Honestly, 10% really just ain't that much, in the grand scheme of things.  Especially not for what you're getting in return.  And we're not talking 300 hours saved, we're talking much more, when you factor in the cost of rolling your own system, managing whoever's doing your support (if it's not you), PLUS the time involved for you to do all those "trial runs" and comparisons you're talking about.  (And by the way, who the hell is going to do good support for you for 5 quid an hour?)

Instead of going through all that hassle, give BMT Micro or Plimus a buck for every game you sell.  You know what you're paying and you know what you're getting.  Use the time you saved to work on your games.  And Matthew's two-man company pulls six-figures a year.  He's done the research, he's done the analysis, he knows what he's talking about.  He's given you good advice that you're fighting, for some reason.

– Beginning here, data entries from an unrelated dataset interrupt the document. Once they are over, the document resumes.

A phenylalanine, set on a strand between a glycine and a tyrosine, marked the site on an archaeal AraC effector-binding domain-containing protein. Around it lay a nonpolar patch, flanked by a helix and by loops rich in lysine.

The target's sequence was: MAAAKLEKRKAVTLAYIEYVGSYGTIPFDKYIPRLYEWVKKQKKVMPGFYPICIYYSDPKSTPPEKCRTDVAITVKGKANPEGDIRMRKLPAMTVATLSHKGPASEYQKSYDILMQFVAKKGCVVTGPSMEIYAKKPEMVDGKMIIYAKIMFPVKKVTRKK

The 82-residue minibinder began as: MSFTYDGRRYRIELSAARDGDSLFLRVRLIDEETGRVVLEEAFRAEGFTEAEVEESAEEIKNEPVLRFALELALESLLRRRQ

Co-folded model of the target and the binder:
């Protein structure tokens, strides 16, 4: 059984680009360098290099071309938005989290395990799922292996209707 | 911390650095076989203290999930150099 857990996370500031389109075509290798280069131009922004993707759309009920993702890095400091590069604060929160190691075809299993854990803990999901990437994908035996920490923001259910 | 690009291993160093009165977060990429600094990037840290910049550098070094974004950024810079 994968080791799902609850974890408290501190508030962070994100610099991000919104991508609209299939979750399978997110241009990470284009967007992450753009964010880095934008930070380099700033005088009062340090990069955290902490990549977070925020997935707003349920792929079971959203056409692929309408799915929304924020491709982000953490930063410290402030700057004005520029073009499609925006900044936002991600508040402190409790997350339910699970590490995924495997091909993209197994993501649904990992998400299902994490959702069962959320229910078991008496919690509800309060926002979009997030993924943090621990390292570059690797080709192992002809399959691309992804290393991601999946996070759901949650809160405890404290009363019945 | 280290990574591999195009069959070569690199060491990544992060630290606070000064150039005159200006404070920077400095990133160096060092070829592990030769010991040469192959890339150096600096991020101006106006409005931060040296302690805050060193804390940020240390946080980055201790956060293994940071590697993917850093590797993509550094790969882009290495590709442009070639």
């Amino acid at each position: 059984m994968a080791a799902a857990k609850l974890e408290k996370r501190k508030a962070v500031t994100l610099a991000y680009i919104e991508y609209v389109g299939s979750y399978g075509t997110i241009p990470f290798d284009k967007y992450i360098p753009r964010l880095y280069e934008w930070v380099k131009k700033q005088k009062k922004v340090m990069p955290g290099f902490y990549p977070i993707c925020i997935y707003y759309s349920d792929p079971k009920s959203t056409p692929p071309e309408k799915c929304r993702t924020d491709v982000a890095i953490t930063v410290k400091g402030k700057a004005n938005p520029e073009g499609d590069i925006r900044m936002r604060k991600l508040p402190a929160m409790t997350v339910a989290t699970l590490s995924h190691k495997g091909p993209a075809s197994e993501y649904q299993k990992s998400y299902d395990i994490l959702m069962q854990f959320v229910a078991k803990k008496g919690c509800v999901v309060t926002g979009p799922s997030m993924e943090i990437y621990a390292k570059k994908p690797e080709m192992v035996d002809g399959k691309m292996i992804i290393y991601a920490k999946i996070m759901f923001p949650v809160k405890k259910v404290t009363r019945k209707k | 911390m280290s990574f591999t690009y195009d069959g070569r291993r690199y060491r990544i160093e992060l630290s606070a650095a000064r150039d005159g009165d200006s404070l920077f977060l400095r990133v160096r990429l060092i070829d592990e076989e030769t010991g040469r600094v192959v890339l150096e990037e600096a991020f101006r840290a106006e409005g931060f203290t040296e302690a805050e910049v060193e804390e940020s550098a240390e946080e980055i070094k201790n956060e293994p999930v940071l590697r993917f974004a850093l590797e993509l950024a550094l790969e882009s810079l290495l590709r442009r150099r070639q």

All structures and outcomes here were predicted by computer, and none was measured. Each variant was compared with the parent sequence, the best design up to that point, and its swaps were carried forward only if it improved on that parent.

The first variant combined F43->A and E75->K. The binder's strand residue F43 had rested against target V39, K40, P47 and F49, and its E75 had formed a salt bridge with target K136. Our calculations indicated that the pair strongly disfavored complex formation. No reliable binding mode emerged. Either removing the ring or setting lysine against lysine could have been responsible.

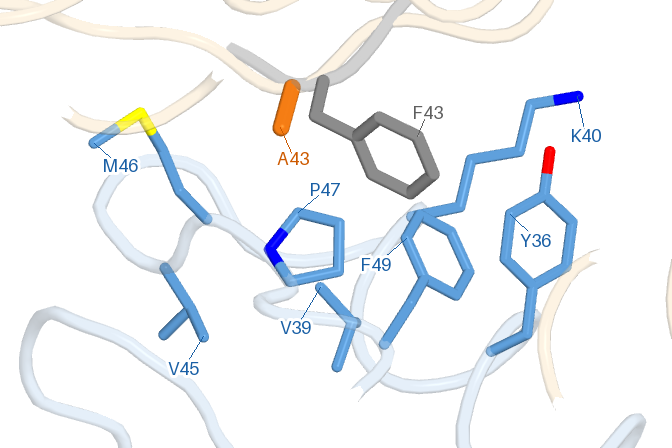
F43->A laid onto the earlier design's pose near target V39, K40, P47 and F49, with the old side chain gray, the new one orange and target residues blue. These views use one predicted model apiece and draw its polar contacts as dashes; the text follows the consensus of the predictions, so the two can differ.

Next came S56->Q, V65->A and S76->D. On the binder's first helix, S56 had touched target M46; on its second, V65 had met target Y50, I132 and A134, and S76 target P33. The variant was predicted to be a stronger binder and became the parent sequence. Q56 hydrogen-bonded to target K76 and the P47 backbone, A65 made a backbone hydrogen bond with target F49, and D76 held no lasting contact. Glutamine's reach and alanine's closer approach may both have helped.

So what it sounds like to me is that you're not really interested in the options, you're interested in how PayPal's merchant system works.  In which case, I'd say go out and do a Google search, or look through PayPal's website, or start a merchant account there - figure some things out for yourself, and then come back and post your findings in a new thread about PayPal and we can discuss it again at that point.

I don't think it's a bad topic to discuss at all, but I'm extremely wary of people who ask a lot of questions but aren't interested in heeding advice or doing any research themselves.

In the meantime, I think I'm going to lock this thread, because it's redundant, everything that needs to be said has been said, and it's getting confusing what the issue at hand is.  Wheels are spinning but I don't see it going anywhere fast.

Also, I'm banning your first account. Huh?